II. Mechanical practice

Employing various mechanical practices such as manual rouging, preplant tillage and itterrow farming can also help in alleviating the problem of herbicide resistant weed.

Use of plastic mulches can also help in preventing the growth of weeds and eventual growth of herbicide resistant weed variety.

Weeds and crop plants are both provided with access to nutrients when fertilizers are broadcast. Trying to manually drill the fertilizer in the seed furrows will provide the nutrients only to the plant and not the weed plants

III. Herbicide rotation and herbicide mixing

Herbicide mixtures techniques work on the principle that if a weed possesses genes for resistance to one group of herbicides, another group of herbicides will kill it. 

Using a variety of herbicides and not depending on use of just one herbicide is a good practice to prevent weed plants from developing resistance. Herbicide rotation should be practiced whenever possible.

Use the herbicide in the recommend dose range only and prefer a herbicide with low residual life span.

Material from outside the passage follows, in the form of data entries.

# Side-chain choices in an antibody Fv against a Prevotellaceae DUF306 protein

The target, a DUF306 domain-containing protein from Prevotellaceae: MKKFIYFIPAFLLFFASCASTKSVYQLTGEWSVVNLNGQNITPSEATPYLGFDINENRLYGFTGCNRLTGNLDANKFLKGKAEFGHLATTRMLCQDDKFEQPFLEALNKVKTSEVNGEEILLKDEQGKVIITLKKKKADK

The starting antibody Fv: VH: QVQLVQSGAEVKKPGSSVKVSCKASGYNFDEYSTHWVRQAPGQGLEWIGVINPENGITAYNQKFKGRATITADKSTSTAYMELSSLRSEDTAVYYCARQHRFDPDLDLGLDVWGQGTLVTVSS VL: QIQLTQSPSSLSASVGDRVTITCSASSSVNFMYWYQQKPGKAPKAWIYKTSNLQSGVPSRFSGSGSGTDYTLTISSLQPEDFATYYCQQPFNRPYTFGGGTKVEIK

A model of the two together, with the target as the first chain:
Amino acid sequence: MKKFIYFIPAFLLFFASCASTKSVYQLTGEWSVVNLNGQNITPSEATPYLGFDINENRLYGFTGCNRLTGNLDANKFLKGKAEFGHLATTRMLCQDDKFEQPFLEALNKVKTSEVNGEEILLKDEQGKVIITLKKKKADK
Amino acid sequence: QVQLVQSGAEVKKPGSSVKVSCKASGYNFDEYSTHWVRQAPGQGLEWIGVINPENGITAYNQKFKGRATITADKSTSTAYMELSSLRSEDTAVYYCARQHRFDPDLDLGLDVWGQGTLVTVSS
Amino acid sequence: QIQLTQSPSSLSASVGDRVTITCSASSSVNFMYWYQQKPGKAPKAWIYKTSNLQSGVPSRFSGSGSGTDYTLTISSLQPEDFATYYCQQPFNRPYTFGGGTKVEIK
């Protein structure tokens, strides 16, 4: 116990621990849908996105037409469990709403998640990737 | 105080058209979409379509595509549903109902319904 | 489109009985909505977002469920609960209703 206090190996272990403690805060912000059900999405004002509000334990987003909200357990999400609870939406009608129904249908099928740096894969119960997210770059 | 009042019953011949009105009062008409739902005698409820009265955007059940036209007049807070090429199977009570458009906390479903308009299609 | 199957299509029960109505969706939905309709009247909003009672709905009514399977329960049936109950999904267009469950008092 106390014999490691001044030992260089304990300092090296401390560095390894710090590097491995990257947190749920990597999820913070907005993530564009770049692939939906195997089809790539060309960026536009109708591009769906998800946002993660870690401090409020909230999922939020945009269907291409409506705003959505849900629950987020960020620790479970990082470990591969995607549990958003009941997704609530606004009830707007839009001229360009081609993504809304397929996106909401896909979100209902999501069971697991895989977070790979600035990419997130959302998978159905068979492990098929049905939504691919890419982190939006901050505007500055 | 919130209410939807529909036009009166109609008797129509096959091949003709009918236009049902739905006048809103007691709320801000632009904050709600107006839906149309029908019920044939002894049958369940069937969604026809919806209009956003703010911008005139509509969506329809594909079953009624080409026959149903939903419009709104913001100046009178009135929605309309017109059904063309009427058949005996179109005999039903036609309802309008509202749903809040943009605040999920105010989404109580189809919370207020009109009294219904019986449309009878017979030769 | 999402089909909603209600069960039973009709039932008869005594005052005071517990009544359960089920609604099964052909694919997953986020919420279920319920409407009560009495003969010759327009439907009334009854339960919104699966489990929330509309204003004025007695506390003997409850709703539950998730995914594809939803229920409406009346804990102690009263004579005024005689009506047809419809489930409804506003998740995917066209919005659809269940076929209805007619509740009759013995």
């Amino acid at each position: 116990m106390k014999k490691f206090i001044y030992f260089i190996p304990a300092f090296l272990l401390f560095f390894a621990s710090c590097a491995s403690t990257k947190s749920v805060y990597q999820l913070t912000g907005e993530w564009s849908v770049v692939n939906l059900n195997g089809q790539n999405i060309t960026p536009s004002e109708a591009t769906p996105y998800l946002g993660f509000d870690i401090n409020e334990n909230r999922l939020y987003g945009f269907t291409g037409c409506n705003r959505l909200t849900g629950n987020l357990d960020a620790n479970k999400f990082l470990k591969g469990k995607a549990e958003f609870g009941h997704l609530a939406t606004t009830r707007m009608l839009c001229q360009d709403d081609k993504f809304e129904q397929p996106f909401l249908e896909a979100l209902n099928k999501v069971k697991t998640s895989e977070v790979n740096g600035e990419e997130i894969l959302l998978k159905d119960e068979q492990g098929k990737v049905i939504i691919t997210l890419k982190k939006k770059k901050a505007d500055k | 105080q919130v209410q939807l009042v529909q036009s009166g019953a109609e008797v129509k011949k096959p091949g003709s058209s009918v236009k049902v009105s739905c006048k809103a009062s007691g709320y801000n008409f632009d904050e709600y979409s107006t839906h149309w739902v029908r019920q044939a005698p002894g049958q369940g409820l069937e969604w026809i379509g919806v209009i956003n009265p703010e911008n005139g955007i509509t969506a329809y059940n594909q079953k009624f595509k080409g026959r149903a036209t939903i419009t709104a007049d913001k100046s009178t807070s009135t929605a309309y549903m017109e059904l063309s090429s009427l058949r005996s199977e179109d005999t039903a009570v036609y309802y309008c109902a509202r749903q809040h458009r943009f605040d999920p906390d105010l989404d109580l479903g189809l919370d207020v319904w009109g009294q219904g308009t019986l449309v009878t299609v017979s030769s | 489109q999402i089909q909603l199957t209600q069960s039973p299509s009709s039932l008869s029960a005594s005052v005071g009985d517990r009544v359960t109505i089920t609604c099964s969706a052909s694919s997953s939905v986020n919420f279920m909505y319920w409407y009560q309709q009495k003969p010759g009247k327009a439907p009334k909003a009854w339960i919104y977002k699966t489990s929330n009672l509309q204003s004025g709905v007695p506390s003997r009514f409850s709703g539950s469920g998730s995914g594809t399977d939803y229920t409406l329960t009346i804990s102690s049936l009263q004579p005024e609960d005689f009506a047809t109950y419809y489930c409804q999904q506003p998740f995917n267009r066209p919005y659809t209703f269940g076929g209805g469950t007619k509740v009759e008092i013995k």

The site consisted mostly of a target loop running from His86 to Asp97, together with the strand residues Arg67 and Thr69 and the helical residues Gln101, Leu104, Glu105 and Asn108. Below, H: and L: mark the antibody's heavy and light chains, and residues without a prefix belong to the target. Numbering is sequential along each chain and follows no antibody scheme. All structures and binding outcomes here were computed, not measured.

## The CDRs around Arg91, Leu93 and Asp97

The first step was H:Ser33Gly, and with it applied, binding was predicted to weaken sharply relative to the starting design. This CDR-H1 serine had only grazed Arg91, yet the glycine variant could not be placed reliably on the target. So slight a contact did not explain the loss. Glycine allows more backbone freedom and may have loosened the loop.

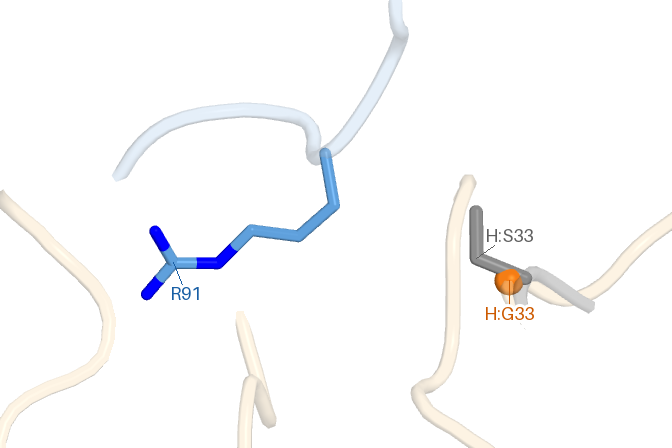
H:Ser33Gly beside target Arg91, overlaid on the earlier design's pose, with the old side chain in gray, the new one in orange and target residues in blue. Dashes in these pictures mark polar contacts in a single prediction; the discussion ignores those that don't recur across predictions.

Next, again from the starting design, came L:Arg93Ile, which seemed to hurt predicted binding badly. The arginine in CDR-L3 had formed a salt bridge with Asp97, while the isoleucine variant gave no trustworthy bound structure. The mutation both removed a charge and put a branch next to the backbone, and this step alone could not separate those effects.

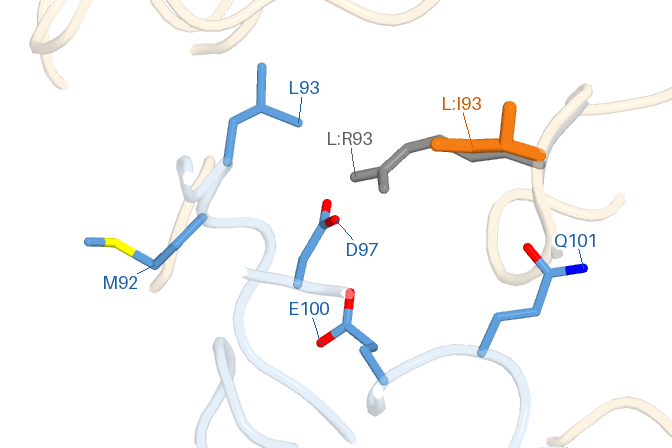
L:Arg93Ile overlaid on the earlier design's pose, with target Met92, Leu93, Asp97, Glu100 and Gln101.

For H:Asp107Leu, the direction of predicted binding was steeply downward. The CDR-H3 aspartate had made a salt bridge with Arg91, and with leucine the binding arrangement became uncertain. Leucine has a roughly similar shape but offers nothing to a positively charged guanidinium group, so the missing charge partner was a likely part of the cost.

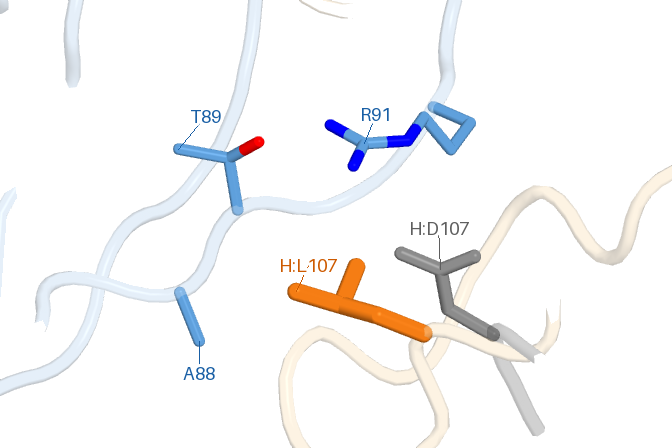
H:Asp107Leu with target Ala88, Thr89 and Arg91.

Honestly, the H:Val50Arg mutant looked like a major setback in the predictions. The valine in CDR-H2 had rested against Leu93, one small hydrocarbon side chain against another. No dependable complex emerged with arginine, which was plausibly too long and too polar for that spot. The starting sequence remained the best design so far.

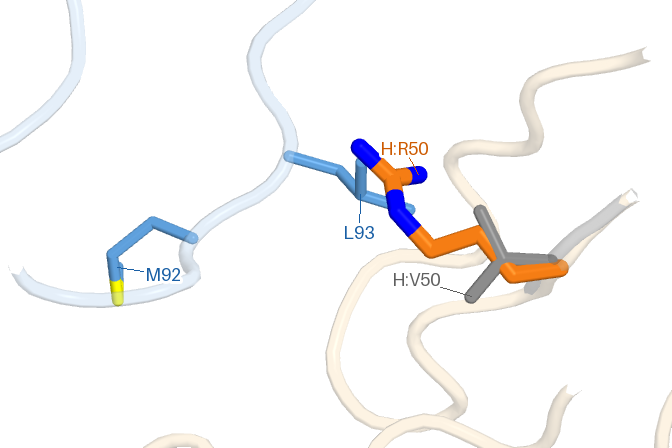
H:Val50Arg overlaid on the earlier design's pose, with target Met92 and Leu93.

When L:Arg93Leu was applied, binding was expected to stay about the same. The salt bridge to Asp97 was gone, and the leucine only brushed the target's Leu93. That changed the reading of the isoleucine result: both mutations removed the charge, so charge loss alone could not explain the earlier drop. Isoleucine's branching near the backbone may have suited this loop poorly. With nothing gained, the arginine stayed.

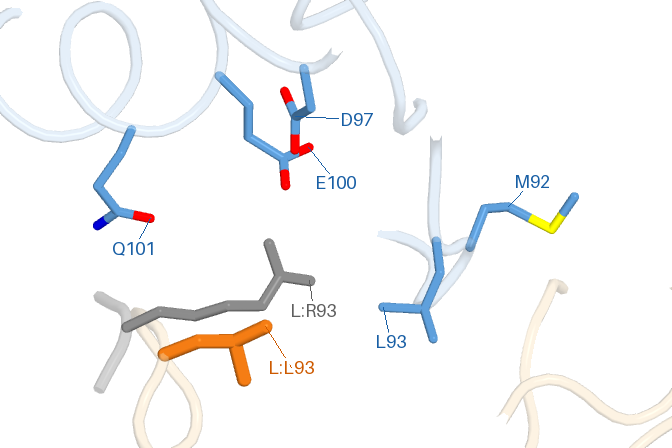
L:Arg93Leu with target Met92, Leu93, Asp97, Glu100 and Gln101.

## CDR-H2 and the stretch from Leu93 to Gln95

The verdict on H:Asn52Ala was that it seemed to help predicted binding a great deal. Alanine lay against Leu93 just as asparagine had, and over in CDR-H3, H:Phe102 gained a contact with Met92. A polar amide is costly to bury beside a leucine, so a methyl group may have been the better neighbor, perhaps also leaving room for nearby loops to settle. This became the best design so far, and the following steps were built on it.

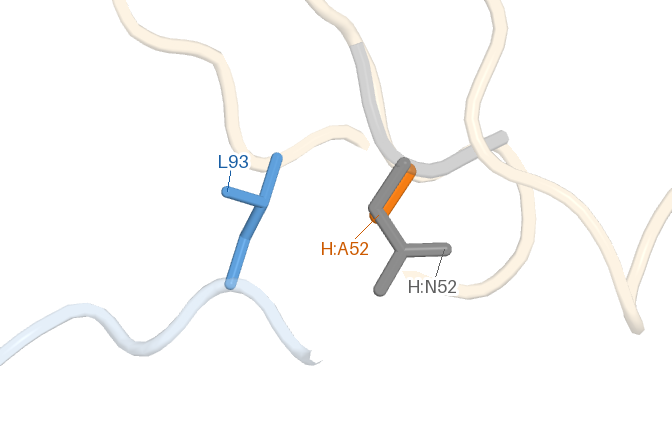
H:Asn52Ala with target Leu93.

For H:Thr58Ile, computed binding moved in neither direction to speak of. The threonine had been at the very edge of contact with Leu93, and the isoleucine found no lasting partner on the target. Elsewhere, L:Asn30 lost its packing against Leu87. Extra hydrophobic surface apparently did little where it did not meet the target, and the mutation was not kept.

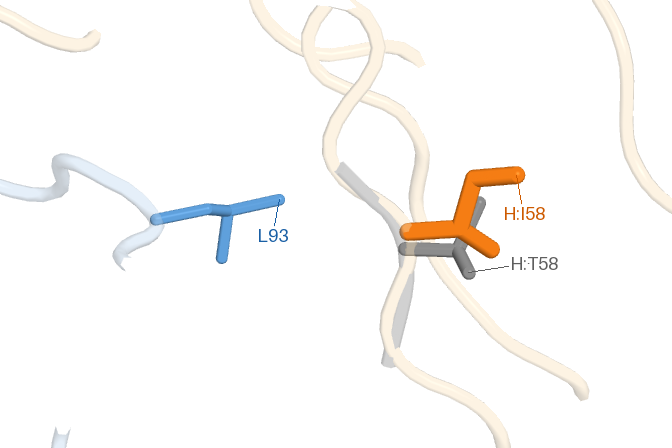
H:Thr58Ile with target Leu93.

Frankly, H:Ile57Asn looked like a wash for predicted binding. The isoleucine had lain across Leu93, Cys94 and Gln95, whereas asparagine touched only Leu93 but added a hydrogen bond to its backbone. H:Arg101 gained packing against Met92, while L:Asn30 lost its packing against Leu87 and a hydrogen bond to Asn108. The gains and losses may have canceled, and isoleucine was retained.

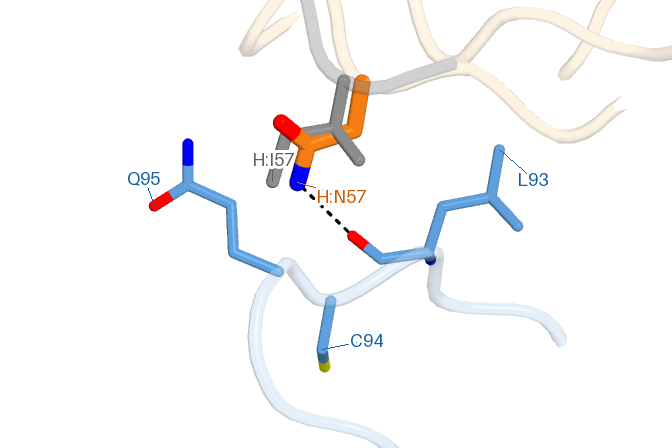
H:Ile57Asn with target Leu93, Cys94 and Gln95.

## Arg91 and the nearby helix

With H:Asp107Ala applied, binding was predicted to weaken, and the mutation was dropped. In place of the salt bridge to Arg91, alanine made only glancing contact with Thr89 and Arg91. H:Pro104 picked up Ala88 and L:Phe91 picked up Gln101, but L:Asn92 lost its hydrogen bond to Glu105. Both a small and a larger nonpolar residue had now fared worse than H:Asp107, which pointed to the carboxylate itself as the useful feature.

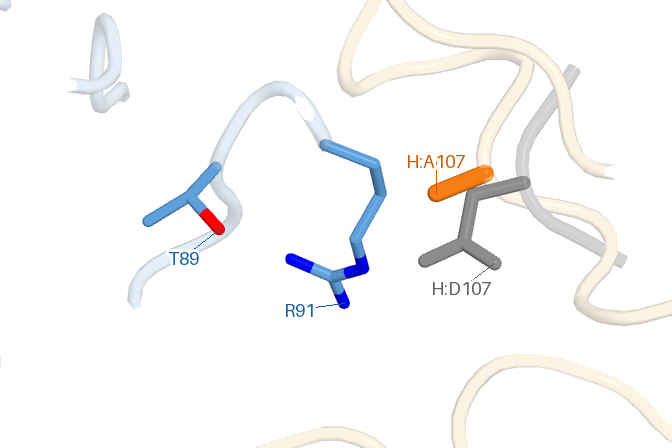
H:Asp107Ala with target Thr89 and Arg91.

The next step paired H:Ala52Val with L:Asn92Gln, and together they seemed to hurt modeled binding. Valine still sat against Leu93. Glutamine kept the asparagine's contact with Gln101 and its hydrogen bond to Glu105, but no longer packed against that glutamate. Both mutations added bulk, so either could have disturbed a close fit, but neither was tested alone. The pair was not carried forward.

Reactive management practices to reduce herbicide resistance

• Mechanical options
  
  Proper sanitation of agricultural equipment and controlling the weed escapes.
  
  Whenever feasible, postharvest grazing by farm animals.
  
  Physical scouting of the field.
  
  Stubble burning
  
• Herbicide options
  
  Select a herbicide that acts differently from the one you currently use to prevent post-emergence herbicide resistance.
  
  The maximum labelled rate of postemergence foliar herbicide should be applied if low level herbicide resistance is identified and no alternative is available.

FAQ

How do you manage herbicide resistance?

Answer : Plant populations almost always exhibit genetic variation. As long as there are genetic variations, selection will likely lead to resistance if it is intensified and prolonged for enough time i.e. if the weed is exposed to the same pesticide for a long time. It is impossible to avoid herbicide resistance because it occurs at random. A key component of management strategies is the rotational use of herbicides and mixtures of herbicides. It would be helpful to manage weeds using a holistic approach to weed management such as integrated weed management.

Why is herbicide resistance a problem?

Answer : Weed herbicide resistance is a big problem in farming as weeds consume a significant proportion of the nutrients being supplied to the crop resulting in low yield of the crop. As the population of herbicide resistance weed increases in the farm, not only sustaining a good crop yield becomes difficult but also the farmer loses money spent on ineffective herbicide, spends more money in labour and reactive weed removal measures.

What is the difference between herbicide resistance and herbicide tolerance?

Answer : Herbicide resistance is the “acquired ability” of the weed plant which it develops after exposure to a specific herbicide for a long period of time.
On the other hand, Herbicide tolerance is the “inherent ability” of the weed to grow and reproduce even after being treated by a herbicide.